History repeats itself
When Russian troops illegally occupied Crimea just a week after the end of the EuroMaidan Revolution, Russian propaganda began attempting to justify the war.
In a sham referendum in March 2014 that would come to be repeated in four more regions of Ukraine in 2022, Moscow reported 97% of the population in Crimea requested to join Russia.
The sham vote was condemned and declared invalid by the UN General Assembly later that month.
The referendum itself wasn't enough, though.
"For Russians, Crimea cannot be 'ours' without also being 'not theirs,'" writes Wilson.
With the annexation came a new wave of state-sponsored history, revising and minimizing the indigenous status of Crimean Tatars. Russian historian Sergei Cherniakhovskii called the annexation a "Reconquista" and denied that Crimean Tatars were a majority on the peninsula when conquered by Catherine II.

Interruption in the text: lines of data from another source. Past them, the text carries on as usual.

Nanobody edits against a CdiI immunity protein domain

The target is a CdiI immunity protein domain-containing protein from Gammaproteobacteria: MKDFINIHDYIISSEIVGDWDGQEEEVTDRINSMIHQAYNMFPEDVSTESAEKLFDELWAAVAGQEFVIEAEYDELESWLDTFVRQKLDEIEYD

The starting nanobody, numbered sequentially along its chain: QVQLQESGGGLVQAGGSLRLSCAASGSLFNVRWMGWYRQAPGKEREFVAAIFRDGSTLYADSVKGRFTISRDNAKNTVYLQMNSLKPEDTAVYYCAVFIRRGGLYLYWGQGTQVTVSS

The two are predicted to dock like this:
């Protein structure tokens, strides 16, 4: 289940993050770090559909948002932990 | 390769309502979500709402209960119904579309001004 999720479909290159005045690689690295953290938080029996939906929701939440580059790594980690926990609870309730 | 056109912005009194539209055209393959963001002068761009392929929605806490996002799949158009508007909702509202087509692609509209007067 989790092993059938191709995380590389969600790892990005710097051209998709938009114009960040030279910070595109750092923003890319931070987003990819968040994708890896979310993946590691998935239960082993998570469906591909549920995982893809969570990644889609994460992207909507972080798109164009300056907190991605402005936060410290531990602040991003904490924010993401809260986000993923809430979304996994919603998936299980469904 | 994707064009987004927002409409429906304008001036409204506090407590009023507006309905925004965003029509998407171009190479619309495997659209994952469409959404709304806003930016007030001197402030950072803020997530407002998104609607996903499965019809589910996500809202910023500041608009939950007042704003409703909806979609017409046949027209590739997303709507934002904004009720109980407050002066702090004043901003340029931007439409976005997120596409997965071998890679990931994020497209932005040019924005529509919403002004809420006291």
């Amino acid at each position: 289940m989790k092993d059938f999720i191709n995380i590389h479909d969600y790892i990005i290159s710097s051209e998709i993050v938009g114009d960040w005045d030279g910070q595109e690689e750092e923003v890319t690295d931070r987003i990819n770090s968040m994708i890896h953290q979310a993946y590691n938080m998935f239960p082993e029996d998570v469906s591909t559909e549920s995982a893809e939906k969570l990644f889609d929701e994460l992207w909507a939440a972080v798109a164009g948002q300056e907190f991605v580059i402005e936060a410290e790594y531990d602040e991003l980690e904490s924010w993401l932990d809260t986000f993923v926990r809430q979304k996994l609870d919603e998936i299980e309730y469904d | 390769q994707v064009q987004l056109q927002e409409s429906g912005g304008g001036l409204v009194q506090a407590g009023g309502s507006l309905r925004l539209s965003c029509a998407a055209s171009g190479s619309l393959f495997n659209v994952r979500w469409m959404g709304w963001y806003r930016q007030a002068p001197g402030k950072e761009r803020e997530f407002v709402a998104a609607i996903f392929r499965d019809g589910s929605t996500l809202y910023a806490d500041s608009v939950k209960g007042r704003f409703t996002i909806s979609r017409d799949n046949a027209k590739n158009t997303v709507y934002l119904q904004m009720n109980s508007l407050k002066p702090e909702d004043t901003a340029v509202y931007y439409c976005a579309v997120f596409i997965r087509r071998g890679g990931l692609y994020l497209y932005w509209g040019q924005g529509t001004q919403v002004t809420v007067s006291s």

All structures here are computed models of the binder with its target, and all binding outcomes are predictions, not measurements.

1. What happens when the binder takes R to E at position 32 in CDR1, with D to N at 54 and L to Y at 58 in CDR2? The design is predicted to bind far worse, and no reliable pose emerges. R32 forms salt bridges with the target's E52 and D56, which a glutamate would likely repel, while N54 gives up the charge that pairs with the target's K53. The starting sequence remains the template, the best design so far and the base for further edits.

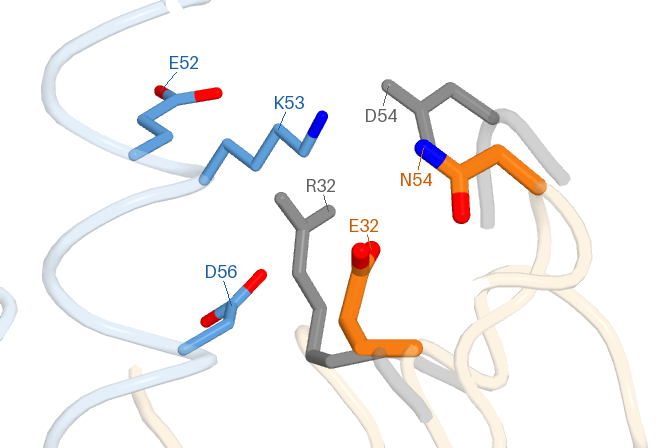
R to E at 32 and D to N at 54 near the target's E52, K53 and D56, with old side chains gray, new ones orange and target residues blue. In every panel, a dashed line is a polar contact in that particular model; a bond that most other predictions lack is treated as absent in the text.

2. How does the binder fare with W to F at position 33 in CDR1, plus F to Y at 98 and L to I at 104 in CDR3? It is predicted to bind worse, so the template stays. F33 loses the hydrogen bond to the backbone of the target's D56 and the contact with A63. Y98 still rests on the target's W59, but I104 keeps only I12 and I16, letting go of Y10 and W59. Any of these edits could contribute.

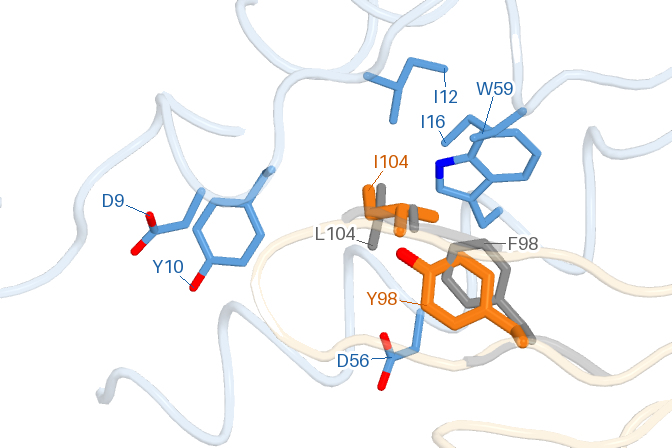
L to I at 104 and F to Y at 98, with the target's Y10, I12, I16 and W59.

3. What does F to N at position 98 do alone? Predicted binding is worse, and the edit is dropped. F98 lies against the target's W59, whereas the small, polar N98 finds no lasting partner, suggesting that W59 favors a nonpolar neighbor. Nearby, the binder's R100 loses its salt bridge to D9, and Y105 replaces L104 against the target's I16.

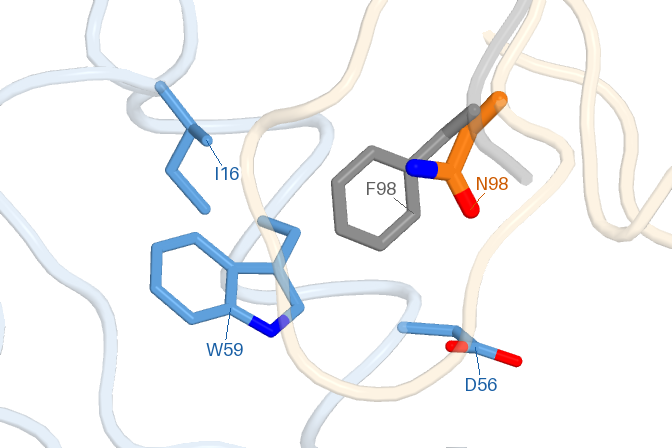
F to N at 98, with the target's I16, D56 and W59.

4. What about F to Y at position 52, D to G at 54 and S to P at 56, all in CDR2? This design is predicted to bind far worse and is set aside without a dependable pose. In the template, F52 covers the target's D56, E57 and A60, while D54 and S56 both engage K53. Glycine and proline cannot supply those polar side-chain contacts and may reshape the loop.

Having occupied Crimea, Russian authorities began a campaign of intimidation and harassment against Crimean Tatars, including arbitrary arrests, torture, and kidnappings.
Just as the Crimean Tatars were accused of being Nazi collaborators, now, many are imprisoned by Russia on fabricated charges of Islamic extremism.
Russian authorities have also targeted Crimean Tatar media outlets, shutting down television channels and newspapers and banning the Mejlis, the representative body of the Crimean Tatar people.
Simultaneously, Russia has followed two other key points in the Soviet playbook since annexation: demographic manipulation and distortion of history.
In addition to the many Ukrainian-identifying people who left Crimea after 2014, around 40,000 Crimean Tatars applied for the status of internally displaced persons, with the real number of those displaced likely significantly higher.
According to former Meijlis Head Mustafa Dzhemilev, between 850,000 and one million Russians moved into Crimea from Russia between 2014-2018.
Returning home
President Zelensky has repeatedly made it clear that Ukraine intends to liberate all occupied territories, including Crimea.
Nine years of Russian occupation, relentless revisionist propaganda, and the skewed demographic balance will make reintegrating Crimea one of the toughest challenges for post-war Ukraine.
Nonetheless, legally, Crimea belongs to Ukraine.
No amount of propaganda about historical lands, Soviet transfers, or the supposed "will of the people" can change the fact that forcibly annexing territory is illegal in all understandings of international law and completely unacceptable in the 21st-century world order.
But more importantly, Crimea's place as an integral part of sovereign Ukraine is a matter of historical justice for the Crimean Tatars, whose bloody and tragic experience of Russian colonialism has aligned their future path with Ukraine.
It is upon these two pillars that Crimea's status as a rightful part of Ukraine firmly stands.